Darkside is an abstract drama (you don't get too many of those on Radio 2) inspired by the album, peopled by figures from a philosopher's thought experiments come to life – a boy who died so a trainload of people could live, a fat bloke whose demise saved three thin balloonists, and so on. It was clever and funny –the philosopher, played by Rufus Sewell, is also a superhero, Ethics Man – and fitted the music perfectly.
It makes for an extremely lively primer on moral philosophy, and its themes are grand: what is the greater good, can there be true altruism, are we as a race capable of redemption? Oh, and what the hell have we done to our planet? As Emily, the heroine, puts it, "Did we start off good and couldn't keep it up or did we start off bad and this is as far as we've got learning to be good?" We can act kindly, she decides. We are instinctively unselfish. But when we live for trickery and gain we turn against nature. Sounds spot-on to me.
Hits as big as Dark Side ... are notoriously hard to follow (though Floyd didn't do too badly) and can become massive millstones. Peter Paphides chose another metaphor for his neat investigation of what can happen in the wake of career-defining records, in How I Learned To Stop Worrying And Love My Albatross (****).

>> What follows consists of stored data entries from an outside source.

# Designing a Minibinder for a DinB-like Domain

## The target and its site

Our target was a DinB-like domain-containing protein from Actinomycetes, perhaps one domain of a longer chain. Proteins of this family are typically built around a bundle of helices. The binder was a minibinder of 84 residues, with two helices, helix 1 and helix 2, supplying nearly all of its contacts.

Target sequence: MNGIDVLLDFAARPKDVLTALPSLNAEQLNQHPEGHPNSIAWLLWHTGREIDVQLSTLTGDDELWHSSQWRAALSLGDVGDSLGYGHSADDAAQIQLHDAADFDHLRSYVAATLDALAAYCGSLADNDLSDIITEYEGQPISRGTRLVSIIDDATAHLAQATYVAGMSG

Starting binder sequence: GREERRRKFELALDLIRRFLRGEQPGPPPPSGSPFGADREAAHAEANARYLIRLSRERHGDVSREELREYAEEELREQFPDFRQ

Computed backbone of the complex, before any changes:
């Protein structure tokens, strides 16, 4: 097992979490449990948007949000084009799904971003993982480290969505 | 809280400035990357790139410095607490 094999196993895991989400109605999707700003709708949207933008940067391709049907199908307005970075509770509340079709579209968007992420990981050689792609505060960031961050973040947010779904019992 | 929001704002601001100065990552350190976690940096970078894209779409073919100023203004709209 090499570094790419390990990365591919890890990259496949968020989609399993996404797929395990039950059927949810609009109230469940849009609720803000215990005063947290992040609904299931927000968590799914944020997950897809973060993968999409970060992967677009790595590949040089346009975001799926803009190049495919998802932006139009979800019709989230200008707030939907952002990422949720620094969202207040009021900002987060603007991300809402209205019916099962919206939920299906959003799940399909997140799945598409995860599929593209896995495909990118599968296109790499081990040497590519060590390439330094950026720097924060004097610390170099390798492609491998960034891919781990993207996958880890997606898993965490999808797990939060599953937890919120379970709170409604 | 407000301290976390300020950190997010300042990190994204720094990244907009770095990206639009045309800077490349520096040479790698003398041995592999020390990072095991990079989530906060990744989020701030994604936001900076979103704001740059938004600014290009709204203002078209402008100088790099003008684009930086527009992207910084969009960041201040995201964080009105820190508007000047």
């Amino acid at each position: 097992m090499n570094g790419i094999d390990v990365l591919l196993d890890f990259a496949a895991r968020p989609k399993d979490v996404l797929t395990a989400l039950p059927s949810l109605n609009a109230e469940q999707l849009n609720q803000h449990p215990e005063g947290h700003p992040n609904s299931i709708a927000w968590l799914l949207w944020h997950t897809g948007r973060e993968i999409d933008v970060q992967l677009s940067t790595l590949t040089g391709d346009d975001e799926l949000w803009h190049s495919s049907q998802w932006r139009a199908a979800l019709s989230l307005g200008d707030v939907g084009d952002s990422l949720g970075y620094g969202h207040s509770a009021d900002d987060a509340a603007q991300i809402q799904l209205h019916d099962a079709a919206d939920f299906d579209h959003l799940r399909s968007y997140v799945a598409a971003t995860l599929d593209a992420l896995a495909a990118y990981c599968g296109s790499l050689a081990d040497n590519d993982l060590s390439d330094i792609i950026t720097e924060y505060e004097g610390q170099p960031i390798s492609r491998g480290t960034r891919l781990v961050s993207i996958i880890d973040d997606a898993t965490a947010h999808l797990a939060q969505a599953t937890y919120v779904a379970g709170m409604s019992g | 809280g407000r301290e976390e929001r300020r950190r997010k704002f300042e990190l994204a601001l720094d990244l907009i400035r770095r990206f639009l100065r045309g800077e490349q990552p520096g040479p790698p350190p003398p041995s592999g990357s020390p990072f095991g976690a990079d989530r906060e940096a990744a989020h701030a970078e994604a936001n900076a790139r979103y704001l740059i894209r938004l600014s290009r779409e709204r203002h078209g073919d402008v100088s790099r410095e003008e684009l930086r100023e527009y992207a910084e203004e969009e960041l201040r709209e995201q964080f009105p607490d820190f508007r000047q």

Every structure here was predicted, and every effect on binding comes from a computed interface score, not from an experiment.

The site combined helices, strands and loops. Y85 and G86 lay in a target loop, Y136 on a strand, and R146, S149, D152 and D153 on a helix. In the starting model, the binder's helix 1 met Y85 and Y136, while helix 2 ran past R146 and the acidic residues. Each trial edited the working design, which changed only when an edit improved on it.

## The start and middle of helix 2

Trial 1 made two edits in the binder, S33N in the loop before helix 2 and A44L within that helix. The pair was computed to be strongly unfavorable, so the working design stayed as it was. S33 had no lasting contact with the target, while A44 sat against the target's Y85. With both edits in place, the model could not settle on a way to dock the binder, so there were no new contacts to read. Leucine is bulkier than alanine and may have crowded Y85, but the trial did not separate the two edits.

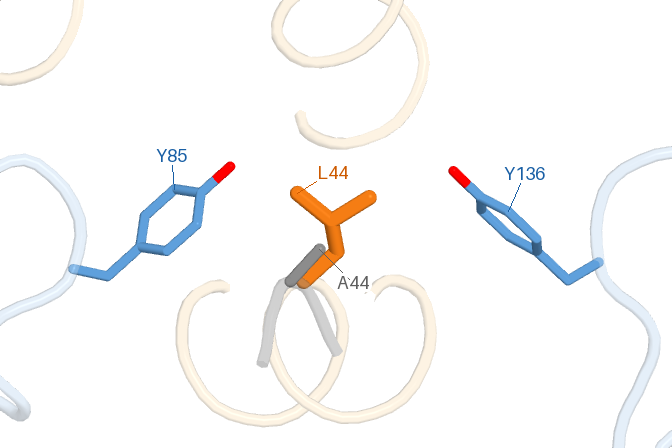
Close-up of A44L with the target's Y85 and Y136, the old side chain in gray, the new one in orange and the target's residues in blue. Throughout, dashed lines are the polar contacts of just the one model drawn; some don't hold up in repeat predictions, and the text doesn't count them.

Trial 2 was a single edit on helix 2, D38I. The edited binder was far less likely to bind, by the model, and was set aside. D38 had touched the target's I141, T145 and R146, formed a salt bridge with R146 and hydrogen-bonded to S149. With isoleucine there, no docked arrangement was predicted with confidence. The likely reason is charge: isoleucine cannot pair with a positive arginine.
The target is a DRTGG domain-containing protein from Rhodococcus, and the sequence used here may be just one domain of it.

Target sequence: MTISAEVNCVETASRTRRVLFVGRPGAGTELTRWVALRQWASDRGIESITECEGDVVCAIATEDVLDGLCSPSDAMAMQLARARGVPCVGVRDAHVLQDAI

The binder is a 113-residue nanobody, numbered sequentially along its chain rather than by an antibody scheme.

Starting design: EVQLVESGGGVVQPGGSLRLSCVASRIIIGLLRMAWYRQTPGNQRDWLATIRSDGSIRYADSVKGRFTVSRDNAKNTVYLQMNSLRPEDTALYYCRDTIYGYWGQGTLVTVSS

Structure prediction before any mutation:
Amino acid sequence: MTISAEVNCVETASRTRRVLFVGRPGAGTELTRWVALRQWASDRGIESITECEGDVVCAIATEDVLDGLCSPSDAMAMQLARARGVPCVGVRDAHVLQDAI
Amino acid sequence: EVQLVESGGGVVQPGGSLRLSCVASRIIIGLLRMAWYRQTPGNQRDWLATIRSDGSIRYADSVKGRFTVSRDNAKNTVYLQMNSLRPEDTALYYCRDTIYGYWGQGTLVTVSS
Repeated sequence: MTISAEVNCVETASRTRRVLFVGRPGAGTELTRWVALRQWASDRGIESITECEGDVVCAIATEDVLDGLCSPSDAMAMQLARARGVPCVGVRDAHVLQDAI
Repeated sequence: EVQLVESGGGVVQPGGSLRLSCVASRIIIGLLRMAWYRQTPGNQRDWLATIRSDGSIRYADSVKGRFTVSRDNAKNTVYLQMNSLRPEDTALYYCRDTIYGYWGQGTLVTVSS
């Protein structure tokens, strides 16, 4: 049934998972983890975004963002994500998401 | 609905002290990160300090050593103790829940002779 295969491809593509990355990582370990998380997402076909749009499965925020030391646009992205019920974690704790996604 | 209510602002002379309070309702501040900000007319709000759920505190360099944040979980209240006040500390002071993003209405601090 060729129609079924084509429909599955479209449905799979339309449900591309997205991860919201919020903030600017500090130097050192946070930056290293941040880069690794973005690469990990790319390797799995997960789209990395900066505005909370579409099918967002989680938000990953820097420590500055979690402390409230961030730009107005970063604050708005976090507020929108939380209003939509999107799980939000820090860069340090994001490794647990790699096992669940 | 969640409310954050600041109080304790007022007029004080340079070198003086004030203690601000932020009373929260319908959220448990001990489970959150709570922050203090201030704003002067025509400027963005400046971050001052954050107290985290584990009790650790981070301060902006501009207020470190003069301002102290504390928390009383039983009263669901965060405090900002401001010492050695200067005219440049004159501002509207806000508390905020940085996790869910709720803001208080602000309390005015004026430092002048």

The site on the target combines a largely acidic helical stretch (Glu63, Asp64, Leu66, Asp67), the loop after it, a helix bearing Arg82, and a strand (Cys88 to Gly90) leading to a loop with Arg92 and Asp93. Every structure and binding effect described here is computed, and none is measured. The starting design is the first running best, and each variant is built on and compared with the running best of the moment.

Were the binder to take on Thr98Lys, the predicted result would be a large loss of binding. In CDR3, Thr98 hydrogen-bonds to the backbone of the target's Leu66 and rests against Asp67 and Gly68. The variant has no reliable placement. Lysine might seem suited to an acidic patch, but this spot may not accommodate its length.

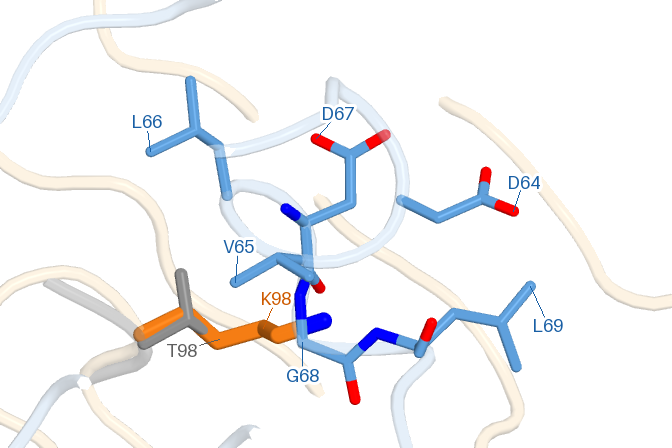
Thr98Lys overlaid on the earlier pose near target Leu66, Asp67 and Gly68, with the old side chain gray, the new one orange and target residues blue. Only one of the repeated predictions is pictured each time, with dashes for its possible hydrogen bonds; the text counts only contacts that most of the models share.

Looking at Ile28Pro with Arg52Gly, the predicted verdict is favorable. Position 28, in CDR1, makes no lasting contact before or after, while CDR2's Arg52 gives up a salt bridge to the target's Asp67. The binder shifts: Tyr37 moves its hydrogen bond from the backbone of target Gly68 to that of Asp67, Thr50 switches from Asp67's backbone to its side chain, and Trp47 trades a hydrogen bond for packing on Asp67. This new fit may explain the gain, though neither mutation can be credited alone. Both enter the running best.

He used Elizabeth Kübler-Ross's five stages of grief as a model to quiz the likes of Ralph "Streets of London" McTell, Clare "Happy Birthday" Grogan and Mike "Womble" Batt on life after The Big One. Grogan was helped by the fact that her band, Altered Images, had insisted that their roadie was signed to the label on the same terms as them, and so still gets all the royalties that they do. "There's something very healing about that," she said. Ah, altruism – Stoppard would surely approve.